__EXERCISE INSTRUCTIONS__.
Keep only the lines of the listing that include the word "small", and copy them.

===============

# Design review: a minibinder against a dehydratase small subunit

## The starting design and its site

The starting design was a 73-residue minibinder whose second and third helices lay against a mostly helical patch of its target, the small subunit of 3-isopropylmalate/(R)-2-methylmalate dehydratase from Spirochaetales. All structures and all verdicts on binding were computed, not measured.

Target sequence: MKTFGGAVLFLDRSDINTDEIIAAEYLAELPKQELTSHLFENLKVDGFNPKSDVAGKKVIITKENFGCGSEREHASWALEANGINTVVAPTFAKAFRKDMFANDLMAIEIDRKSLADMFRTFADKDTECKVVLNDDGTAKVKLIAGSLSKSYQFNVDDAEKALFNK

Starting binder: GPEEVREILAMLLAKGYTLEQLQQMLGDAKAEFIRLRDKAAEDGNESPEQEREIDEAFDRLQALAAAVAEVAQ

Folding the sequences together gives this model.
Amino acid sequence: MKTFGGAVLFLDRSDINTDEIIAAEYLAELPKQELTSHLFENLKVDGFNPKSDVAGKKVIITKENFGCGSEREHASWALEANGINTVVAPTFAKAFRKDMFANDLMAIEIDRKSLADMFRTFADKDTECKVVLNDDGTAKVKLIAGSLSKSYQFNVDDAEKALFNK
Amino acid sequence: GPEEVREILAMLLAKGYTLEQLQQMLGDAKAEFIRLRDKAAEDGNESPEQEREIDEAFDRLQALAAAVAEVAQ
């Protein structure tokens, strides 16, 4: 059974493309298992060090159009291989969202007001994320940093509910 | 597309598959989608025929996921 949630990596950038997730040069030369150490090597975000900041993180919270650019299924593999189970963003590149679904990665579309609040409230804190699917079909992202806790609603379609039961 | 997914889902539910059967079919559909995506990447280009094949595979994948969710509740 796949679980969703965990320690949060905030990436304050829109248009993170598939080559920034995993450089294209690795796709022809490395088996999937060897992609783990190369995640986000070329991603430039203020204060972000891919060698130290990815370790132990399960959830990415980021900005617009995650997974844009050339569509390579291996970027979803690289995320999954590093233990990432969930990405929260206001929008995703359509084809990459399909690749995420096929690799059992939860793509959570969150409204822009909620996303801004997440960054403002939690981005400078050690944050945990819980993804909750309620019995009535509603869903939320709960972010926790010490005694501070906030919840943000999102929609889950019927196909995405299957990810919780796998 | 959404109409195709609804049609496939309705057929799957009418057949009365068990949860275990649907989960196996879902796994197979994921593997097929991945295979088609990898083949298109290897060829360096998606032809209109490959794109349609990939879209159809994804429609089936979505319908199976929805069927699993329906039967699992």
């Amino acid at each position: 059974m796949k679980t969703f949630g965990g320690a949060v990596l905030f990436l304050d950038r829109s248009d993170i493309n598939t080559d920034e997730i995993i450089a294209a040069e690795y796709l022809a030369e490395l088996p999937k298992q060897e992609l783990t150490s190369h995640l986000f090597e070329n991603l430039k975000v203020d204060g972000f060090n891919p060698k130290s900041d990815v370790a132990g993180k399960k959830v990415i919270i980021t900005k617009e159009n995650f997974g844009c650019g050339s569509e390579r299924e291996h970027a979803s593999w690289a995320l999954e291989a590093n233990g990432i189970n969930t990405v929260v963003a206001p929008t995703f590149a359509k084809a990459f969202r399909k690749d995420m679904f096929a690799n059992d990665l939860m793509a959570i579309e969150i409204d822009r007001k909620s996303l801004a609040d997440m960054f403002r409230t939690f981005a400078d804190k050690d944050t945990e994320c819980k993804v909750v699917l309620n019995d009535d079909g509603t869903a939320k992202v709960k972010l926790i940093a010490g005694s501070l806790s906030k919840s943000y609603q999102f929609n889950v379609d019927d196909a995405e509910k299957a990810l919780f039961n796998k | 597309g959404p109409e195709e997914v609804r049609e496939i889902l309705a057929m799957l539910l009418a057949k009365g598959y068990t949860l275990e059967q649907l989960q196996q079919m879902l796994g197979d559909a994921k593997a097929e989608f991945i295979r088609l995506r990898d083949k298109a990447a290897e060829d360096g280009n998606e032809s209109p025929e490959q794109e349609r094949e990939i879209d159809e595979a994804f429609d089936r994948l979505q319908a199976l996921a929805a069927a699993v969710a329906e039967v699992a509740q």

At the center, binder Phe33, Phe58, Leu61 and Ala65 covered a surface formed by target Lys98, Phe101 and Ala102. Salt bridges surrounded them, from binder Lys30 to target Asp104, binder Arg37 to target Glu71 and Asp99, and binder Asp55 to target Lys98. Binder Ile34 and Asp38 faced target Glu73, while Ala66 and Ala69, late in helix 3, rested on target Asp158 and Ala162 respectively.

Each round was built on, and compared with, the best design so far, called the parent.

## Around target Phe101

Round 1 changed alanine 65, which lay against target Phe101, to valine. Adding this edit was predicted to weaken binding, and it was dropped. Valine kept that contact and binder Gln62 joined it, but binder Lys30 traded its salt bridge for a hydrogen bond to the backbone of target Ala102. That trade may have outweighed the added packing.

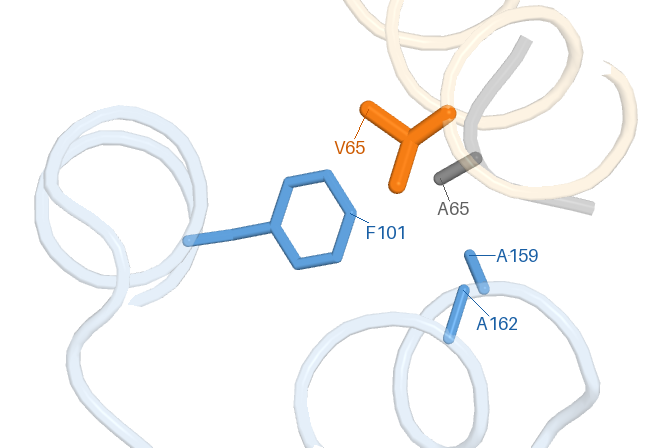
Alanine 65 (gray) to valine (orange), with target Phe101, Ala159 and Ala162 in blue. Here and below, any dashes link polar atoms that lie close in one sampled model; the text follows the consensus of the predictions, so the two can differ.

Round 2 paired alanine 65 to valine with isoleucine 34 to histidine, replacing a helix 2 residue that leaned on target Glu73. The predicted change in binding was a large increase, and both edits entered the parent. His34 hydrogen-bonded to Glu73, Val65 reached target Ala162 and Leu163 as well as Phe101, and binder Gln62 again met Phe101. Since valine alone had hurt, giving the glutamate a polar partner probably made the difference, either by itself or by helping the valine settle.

===============

__TASK RESULT__.
# Design review: a minibinder against a dehydratase small subunit
The starting design was a 73-residue minibinder whose second and third helices lay against a mostly helical patch of its target, the small subunit of 3-isopropylmalate/(R)-2-methylmalate dehydratase from Spirochaetales. All structures and all verdicts on binding were computed, not measured.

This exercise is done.